第二天,很早我们便醒了。萧风去找了点泉水,我们简单洗漱之后便坐下来又简单用火烤了一下馒头我们就这样填饱了肚子。
萧云驾着马车,我们伴随着鸟儿叽叽喳喳声便这样一路上了山。山上的路还好,虽然颠簸却还可以前行。越是往山上走,心里的压力便越大。看着这路两边滴着晶莹露水的树叶草丛,想象着萧姝在这里经历的一切。
走到上面的一处高坡的时候,马儿上不去了,我们全下了马车跟在后面推着。
“方文清,你说……我们能找到萧姝吗?”我和方文清并排推着车,看着他我心里没底地小声问着。
“会的。”他点点头。
方文清是怎么知道的?他大概也是为了安慰我吧。
马车一直走着,而我们也跟在身后跑着,因为经常有一整段道路都是崎岖不平的。马车走上去尚且颠得七零八落,而我们要是再坐在马车里,怕是骨架子都要摔散了吧。
我们一面走着一面找着。站在高处往下看着,每一棵树下面,每一篇草丛中都用棍子去扒开看看。地上找过之后再抬头看看头顶。好怕树丫上,悬崖上,峭壁上有她。
没找到又多一份心安理得的庆幸和幻想。
我们一路从山下往山上寻找着。找了几乎一天,也只是找了这山千百分之一的 地方都没到。终于在第三天的时候,我们来到了萧姝出事的那块悬崖处。
这悬崖远远看上去倒不是多么险峻,仿佛平路一样往前延伸着。可是萧云告诉我。现在看上去以为下面是山坡,可是实际上不是。那是一块很让人以为是下坡路的悬崖。那悬崖的角度和方向极其诡异,似乎只要走过去便再也回不来一样。
我想去看看,可是却没有胆子用命去试。我们记住了这个地方,便从边上往下去寻找了。夏天的中午有点热,脸上的汗水不少。但大家都很少说话,只是眼睛不住地看着。

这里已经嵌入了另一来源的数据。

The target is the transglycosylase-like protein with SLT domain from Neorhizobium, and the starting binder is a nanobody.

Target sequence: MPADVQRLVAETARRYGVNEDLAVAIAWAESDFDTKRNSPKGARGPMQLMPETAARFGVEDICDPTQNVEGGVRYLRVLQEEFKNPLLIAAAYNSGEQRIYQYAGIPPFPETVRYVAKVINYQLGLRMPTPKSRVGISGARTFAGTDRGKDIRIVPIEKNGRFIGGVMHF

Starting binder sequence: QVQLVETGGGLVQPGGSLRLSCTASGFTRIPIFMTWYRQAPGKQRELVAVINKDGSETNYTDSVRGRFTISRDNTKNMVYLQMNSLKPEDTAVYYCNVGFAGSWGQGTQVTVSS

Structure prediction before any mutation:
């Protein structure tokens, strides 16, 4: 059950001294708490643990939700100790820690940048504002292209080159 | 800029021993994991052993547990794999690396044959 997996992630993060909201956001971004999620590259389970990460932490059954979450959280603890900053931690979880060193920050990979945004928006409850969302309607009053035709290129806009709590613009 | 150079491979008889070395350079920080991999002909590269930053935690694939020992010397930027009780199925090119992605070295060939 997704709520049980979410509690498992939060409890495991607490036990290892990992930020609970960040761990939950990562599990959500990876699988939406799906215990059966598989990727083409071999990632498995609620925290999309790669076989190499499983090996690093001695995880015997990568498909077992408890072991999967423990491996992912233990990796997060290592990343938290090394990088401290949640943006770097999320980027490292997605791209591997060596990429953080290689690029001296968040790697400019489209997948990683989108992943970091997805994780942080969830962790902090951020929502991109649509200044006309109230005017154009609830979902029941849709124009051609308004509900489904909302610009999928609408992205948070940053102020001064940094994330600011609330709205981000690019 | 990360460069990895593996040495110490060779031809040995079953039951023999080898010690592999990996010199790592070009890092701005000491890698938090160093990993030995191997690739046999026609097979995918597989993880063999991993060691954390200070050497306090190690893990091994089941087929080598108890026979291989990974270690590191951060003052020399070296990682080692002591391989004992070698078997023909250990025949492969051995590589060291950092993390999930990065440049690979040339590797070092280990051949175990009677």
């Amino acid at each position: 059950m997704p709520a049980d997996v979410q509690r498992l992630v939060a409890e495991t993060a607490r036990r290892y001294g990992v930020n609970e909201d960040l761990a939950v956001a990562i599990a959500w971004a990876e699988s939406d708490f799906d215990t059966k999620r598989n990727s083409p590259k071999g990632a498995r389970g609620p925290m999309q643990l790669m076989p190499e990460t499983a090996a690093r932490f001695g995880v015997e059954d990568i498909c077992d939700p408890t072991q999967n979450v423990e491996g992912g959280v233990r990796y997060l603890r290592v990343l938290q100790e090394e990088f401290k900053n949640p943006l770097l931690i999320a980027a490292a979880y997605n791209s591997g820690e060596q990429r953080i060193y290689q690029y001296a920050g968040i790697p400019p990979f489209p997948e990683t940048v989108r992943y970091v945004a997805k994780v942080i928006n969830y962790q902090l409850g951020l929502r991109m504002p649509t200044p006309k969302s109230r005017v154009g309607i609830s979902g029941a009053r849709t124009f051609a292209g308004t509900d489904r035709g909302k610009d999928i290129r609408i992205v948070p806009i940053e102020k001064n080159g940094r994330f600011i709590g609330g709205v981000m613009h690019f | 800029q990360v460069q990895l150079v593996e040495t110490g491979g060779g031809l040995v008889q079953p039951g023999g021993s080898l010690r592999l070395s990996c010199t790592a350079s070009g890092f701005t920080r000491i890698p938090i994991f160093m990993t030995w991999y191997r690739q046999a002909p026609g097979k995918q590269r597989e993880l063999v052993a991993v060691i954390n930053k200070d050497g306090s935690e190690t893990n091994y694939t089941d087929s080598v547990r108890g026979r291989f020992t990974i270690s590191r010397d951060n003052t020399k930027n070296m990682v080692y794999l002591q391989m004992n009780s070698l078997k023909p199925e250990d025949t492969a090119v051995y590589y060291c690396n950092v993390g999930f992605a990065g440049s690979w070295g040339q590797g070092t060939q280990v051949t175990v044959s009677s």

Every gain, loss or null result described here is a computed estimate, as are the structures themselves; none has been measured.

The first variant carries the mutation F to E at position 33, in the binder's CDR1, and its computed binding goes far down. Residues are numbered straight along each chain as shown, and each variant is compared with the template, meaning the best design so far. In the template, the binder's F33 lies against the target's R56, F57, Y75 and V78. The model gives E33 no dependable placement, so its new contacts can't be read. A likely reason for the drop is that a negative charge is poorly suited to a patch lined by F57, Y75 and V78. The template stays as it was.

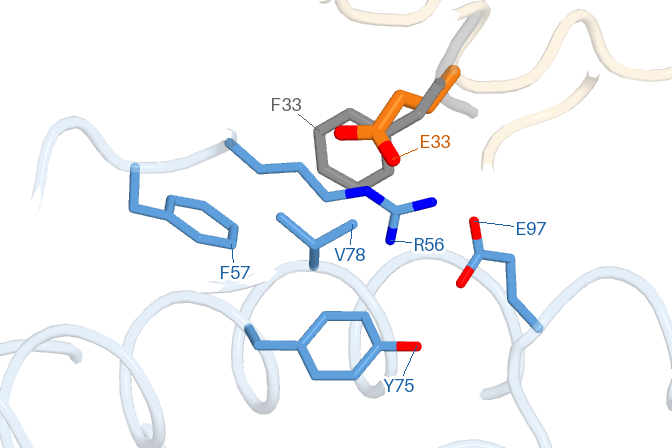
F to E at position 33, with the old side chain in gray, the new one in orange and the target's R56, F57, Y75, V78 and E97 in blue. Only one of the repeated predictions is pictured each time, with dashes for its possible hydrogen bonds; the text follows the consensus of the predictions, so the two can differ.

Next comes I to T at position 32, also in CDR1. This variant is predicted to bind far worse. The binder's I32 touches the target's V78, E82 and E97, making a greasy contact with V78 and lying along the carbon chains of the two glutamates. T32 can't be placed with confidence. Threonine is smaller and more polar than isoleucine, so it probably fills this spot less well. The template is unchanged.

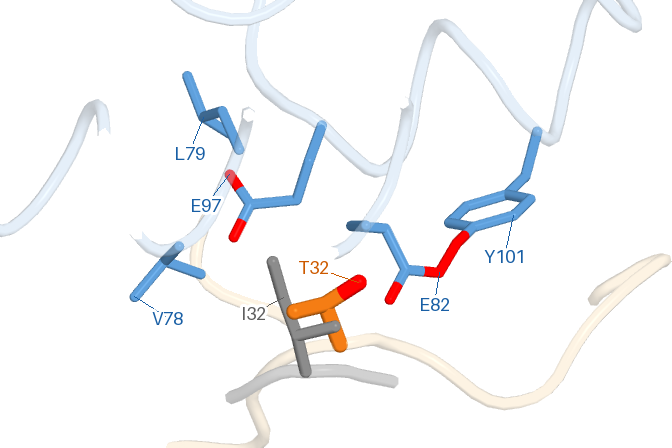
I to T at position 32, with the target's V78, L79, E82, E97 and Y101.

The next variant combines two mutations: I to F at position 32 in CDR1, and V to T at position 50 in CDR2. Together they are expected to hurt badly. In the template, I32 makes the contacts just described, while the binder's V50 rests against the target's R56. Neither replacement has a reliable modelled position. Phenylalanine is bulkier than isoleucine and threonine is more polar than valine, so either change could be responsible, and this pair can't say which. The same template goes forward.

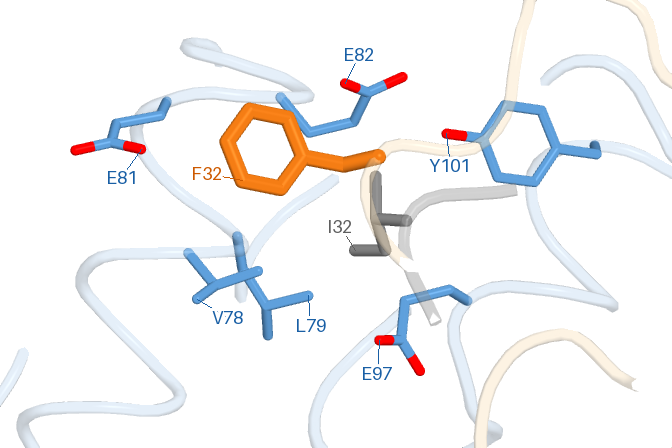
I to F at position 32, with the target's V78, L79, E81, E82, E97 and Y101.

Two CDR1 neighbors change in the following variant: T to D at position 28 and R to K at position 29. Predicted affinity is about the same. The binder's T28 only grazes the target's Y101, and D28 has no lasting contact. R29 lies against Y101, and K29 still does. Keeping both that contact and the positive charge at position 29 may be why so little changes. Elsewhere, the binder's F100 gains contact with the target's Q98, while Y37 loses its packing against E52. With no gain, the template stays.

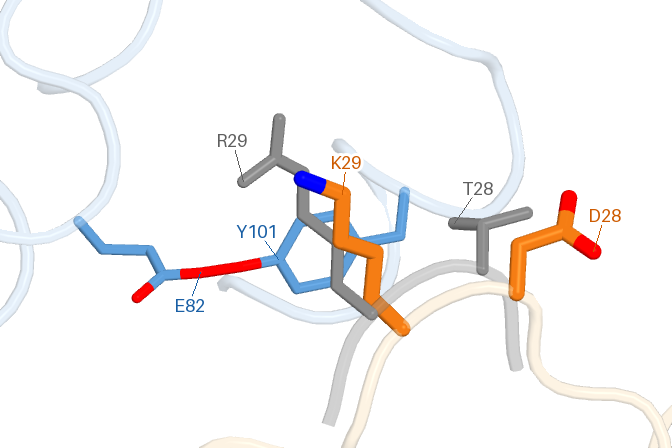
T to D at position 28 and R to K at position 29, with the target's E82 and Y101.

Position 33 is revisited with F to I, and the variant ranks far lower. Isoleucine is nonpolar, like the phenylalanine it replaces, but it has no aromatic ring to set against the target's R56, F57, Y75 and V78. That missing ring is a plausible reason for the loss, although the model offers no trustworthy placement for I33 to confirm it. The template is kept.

不知道是山太大。还是我们太能力有限。又或是萧姝对我们的考验,我们始终没有找到她的身影。
晚上,我们坐在一起休息着,拿出满头充饥。大家都没说什么话,也没吃多少东西。但都坚定着信念,明天继续找。
这么大的山,半年前萧姝在这里失踪。我不知道半年后再来寻找。找到的几率有多大,也不知道她存活的几率有多大。但是我们都不会放弃。即使这山中有豺狼虎豹,即使冬天的时候饿狼会走出来寻找食物……我们不敢想那么多,只是坚持着一定要找到她。
晚上,睡在帐篷里有些冷。但是我好像看到了一个熟悉的身影——萧姝。她笑着走来和我说话。我很惊喜地见到她,和她说着话聊着天。聊着很多我认为很重要的事情,而她始终都只是笑眯眯地听着。
直到最后她才在我耳边小声说着:“明天你来看我吧,我就住在房子的后面。”
“房子的后面?哪里的房子?什么样的?是这三里面吗?”我追问着。她笑着:“明天你就能找到我了。”
我点点头:“嗯,放心。我一定会找到你的。”我看着她信誓旦旦地说着。
醒来,我把这个梦悄悄地告诉了方文清。之所以没有告诉他们,我是怕万一这梦只是我日有所思的话,那便不好了。所以。等找找看再说。
我们依旧起身简单吃了干粮之后,便又开始搜寻了。每次都心惊胆战地寻找,没找到会有失望失落,却也不愿意找到。不知道未知的结果是什么。但我们还是自欺欺人着。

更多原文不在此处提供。